Expert explains why beach closures and statewide mask order could help flatten COVID-19 curve

GALVESTON, TEXAS (KTRK) -- There are several closures for the Fourth of July weekend in an effort to slow the spread of COVID-19.

Brazoria County announced its beaches will be closed daily starting on July 4 from 11 a.m. until midnight.

In the city of Houston, Eleanor Tinsley Park and Sam Houston Park will be closed, as well as a number of street closures ahead of the city's Fourth of July celebration.

Thursday, crews in Galveston started preparing to close all beaches to cars, visitors and locals. The closure goes into effect Friday, July 3 at 5 a.m.

Peter Davis, the chief of Galveston Island Beach Patrol, said it was the anticipated Independence Day crowd that concerned the city as COVID-19 cases continues to surge across the state and in the Houston area.

"I don't think we can handle 500,000 people out here for the weekend," Davis said. "But we can handle a number of tourist.
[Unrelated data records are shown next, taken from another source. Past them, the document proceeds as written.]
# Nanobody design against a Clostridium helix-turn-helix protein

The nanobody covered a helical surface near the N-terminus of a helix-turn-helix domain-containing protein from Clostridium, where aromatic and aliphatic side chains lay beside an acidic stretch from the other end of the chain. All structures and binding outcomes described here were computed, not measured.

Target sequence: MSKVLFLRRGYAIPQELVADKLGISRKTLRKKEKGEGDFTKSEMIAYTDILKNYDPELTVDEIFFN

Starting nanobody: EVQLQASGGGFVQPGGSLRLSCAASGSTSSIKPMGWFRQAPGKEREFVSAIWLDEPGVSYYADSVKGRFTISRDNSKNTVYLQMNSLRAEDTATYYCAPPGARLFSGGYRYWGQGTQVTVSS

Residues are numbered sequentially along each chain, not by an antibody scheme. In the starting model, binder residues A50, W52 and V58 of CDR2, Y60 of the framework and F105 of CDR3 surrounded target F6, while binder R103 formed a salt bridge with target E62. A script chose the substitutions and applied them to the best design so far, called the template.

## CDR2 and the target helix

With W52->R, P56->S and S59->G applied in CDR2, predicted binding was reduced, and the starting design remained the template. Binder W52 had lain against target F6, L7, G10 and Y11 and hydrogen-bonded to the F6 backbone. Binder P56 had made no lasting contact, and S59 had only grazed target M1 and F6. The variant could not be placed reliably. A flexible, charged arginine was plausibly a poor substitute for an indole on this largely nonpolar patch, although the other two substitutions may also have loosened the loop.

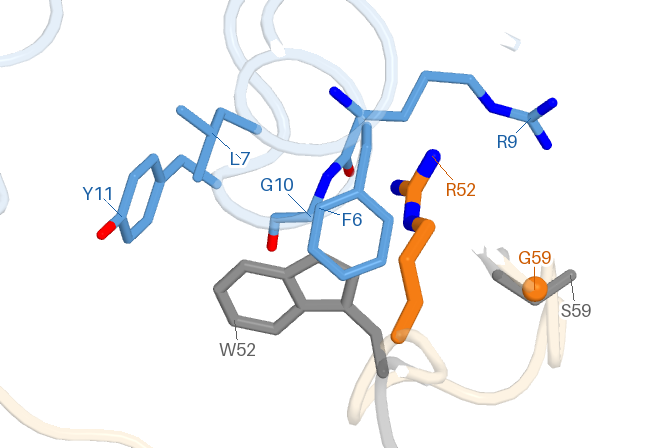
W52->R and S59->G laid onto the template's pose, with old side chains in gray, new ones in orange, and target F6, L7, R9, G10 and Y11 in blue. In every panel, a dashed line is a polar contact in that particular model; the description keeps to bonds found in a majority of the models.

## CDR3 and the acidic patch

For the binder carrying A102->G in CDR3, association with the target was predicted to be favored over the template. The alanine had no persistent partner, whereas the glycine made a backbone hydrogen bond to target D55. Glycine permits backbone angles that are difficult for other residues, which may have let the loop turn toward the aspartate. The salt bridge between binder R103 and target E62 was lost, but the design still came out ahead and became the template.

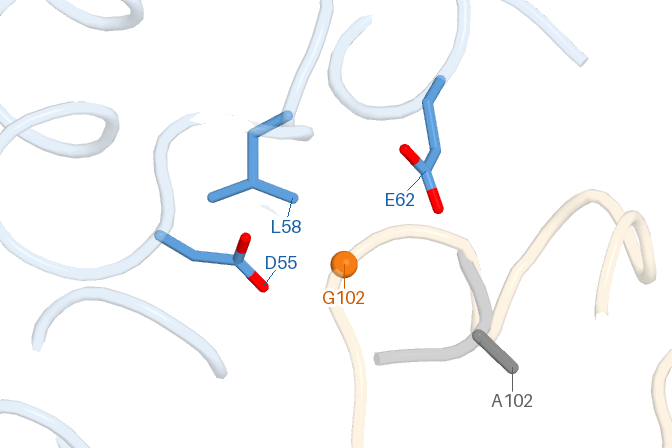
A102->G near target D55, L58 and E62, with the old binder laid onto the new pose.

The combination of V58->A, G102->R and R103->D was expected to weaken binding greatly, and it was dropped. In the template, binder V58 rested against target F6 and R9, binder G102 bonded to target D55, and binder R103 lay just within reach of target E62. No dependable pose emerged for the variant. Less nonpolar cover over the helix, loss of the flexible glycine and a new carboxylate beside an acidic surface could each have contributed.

The hotels are booked, and a lot of the beach rentals and that kind of stuff is still going to happen."

Anyone who violates the order this weekend could be charged with a class c misdemeanor and could face a fine up to $500.

Davis said he is hopeful that people will do the right thing, wear a mask and practice social distancing.

Galveston also extended its mask order through the end of September, which means people will have to wear a mask when visiting businesses this weekend.

A study from the University of Pennsylvania, projected Harris County and the Houston area would see the surge in COVID-19 cases it is currently experiencing.

Jeffrey Morris, the professor behind the study, said if factors stay the same, it is projected that Harris County could see more than 4,600 cases in one day by July 25.

Morris said those numbers could change after Governor Greg Abbott announced a statewide mask mandate.

Morris said if people follow the mask order and there is enforcement, as well as social distancing, then it could help slow the spike in COVID-19 cases.

"I think it's important to get this surge under control right now, and I think conditions on the Fourth of July might make it likely for the virus to spread further," Morris said. "One thing we have learned over the last month is mask wearing is key, especially, when people are indoors and around other people."

Morris said it will be about two to three weeks before we could see the impact of Fourth of July celebrations.